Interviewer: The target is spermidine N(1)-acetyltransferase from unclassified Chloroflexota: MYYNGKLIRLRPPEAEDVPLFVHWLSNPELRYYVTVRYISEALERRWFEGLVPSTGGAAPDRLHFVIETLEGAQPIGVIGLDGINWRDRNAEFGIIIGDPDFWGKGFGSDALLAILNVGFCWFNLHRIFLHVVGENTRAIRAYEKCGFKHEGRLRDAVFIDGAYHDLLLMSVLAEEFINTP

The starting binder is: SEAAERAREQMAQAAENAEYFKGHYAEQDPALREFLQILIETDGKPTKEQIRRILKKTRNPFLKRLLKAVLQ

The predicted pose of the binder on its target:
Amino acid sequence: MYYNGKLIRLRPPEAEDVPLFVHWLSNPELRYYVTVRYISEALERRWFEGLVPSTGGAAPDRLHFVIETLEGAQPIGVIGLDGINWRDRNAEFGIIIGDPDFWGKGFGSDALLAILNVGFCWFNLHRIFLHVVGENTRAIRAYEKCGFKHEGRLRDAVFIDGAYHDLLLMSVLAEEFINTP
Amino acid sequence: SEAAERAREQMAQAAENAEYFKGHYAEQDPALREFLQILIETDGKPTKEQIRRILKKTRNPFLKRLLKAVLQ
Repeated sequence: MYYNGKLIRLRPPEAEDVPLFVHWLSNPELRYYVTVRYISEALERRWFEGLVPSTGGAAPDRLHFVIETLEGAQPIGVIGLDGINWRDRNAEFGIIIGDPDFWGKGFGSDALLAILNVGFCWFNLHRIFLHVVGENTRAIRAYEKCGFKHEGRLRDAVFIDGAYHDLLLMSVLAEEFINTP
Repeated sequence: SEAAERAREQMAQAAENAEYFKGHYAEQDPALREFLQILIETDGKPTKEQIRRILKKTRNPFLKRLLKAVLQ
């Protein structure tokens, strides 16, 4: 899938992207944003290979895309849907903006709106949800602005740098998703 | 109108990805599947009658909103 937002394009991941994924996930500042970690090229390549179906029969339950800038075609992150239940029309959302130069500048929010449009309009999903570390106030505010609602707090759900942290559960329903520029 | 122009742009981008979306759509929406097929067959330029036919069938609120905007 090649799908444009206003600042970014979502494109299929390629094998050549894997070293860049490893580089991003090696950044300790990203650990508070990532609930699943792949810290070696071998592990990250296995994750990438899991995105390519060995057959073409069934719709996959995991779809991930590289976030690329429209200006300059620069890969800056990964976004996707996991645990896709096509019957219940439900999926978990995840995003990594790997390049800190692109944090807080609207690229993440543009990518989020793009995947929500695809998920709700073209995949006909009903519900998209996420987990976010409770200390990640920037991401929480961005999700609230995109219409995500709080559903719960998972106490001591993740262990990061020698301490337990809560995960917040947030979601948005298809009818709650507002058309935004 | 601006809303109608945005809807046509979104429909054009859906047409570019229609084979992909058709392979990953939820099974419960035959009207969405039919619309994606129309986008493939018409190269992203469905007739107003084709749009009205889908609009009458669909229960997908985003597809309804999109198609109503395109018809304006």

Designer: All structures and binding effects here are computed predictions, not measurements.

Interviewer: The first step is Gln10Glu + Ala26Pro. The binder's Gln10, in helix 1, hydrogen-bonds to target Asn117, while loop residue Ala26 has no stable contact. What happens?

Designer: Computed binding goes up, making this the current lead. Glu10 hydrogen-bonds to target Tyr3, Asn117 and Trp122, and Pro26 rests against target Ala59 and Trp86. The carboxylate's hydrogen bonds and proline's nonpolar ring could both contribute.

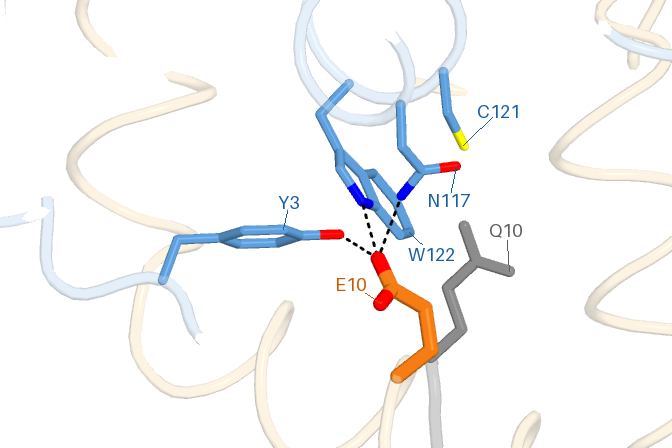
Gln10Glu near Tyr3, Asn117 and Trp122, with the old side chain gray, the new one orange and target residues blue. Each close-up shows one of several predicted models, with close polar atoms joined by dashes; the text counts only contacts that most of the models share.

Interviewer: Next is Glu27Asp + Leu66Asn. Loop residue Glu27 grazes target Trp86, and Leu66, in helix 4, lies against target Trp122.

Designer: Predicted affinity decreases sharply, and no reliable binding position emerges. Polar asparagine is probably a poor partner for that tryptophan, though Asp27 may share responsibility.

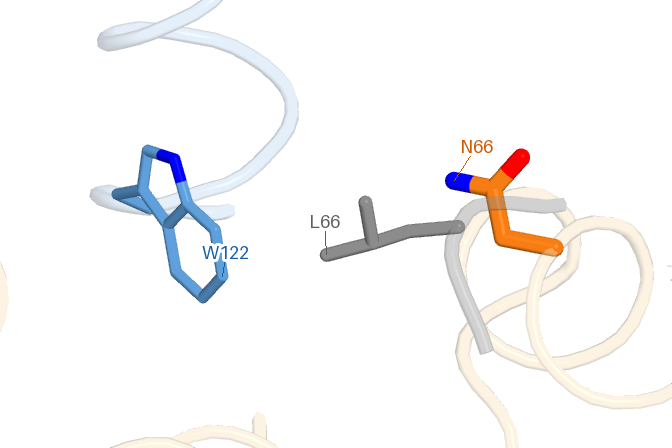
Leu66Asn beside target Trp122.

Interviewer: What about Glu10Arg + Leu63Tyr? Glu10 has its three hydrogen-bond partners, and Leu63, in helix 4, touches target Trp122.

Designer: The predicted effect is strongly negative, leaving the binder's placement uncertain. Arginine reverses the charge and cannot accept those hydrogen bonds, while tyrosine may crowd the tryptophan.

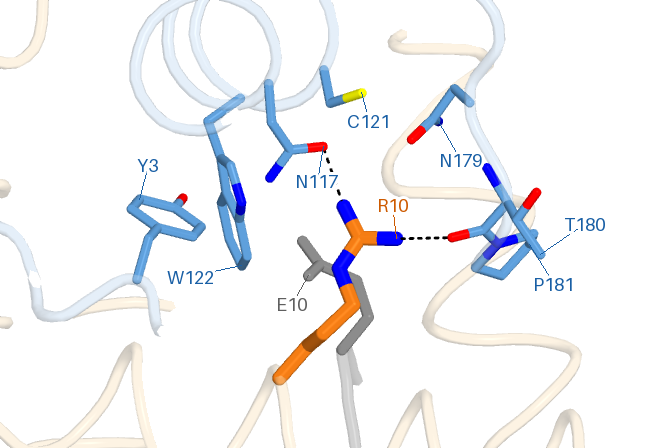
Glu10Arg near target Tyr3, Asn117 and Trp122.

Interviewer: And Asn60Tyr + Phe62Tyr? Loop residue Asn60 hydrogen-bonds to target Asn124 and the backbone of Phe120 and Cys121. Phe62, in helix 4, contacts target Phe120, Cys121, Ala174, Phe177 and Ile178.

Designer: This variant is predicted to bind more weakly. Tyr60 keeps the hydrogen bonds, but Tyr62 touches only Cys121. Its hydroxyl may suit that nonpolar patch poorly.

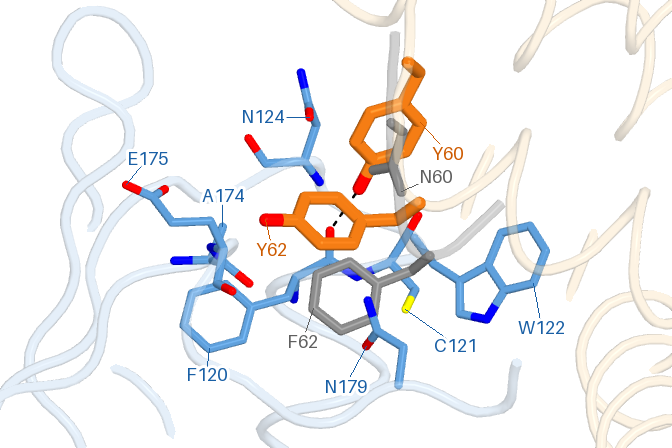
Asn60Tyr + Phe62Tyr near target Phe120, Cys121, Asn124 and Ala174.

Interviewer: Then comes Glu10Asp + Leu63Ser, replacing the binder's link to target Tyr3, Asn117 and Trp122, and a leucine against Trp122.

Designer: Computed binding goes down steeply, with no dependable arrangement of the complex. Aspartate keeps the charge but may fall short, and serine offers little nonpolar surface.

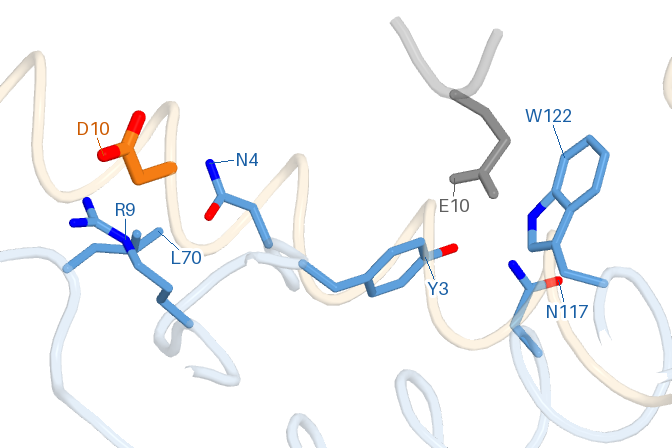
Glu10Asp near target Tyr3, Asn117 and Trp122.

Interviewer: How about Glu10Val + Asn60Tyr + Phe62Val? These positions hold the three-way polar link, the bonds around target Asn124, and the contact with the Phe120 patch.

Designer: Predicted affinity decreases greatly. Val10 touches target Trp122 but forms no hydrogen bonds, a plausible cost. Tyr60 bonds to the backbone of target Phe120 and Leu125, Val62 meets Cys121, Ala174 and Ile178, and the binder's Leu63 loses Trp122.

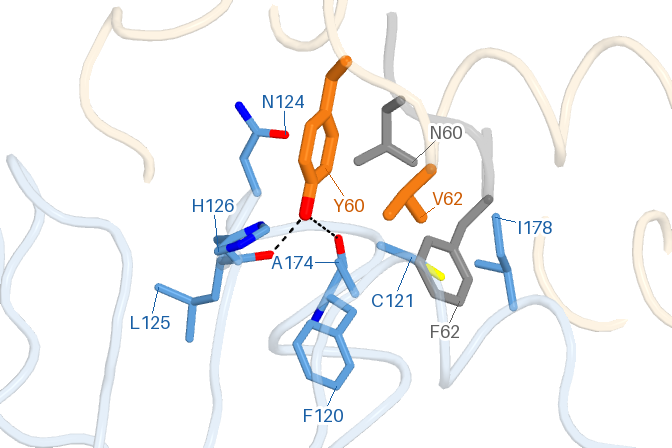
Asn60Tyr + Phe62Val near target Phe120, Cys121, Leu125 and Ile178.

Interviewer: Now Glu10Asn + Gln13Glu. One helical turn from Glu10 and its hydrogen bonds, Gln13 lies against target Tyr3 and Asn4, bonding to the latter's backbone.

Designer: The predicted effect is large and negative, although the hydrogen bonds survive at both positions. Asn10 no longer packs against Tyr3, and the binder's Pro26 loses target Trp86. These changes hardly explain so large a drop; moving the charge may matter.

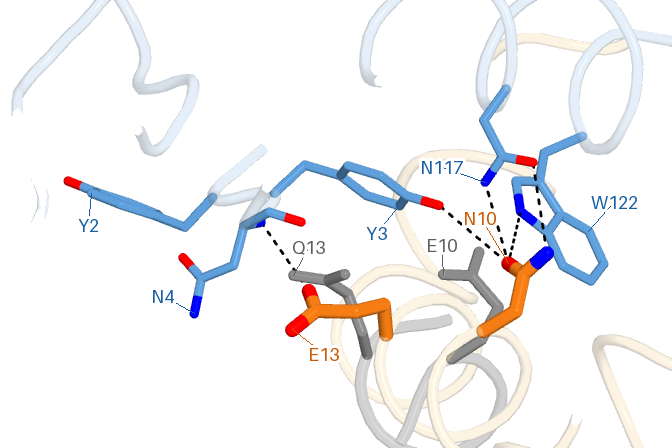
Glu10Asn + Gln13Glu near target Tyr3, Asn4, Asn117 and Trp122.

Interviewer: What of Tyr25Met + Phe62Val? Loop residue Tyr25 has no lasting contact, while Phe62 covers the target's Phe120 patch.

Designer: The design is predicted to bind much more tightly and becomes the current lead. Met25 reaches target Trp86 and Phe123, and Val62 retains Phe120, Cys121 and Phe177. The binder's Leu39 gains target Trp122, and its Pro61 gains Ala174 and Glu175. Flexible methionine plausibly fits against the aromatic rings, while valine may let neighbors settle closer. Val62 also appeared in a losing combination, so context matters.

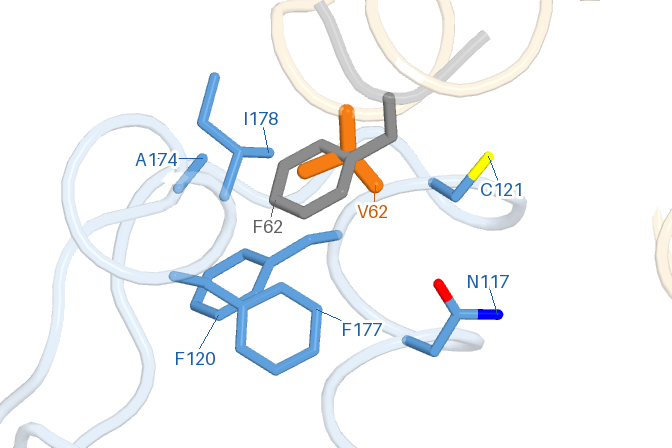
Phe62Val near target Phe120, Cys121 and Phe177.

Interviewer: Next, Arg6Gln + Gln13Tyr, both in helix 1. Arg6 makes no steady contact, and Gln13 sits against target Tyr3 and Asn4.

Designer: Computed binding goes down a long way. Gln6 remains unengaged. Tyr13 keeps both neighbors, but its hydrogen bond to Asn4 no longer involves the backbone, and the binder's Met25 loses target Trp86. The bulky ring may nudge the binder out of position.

━━━━━━━━━━━━━━━━━━━━━━━━━━━━━━

Look through the material for "Next". Copy each line that has it.

Interviewer: Next is Glu27Asp + Leu66Asn. Loop residue Glu27 grazes target Trp86, and Leu66, in helix 4, lies against target Trp122.
Interviewer: Next, Arg6Gln + Gln13Tyr, both in helix 1. Arg6 makes no steady contact, and Gln13 sits against target Tyr3 and Asn4.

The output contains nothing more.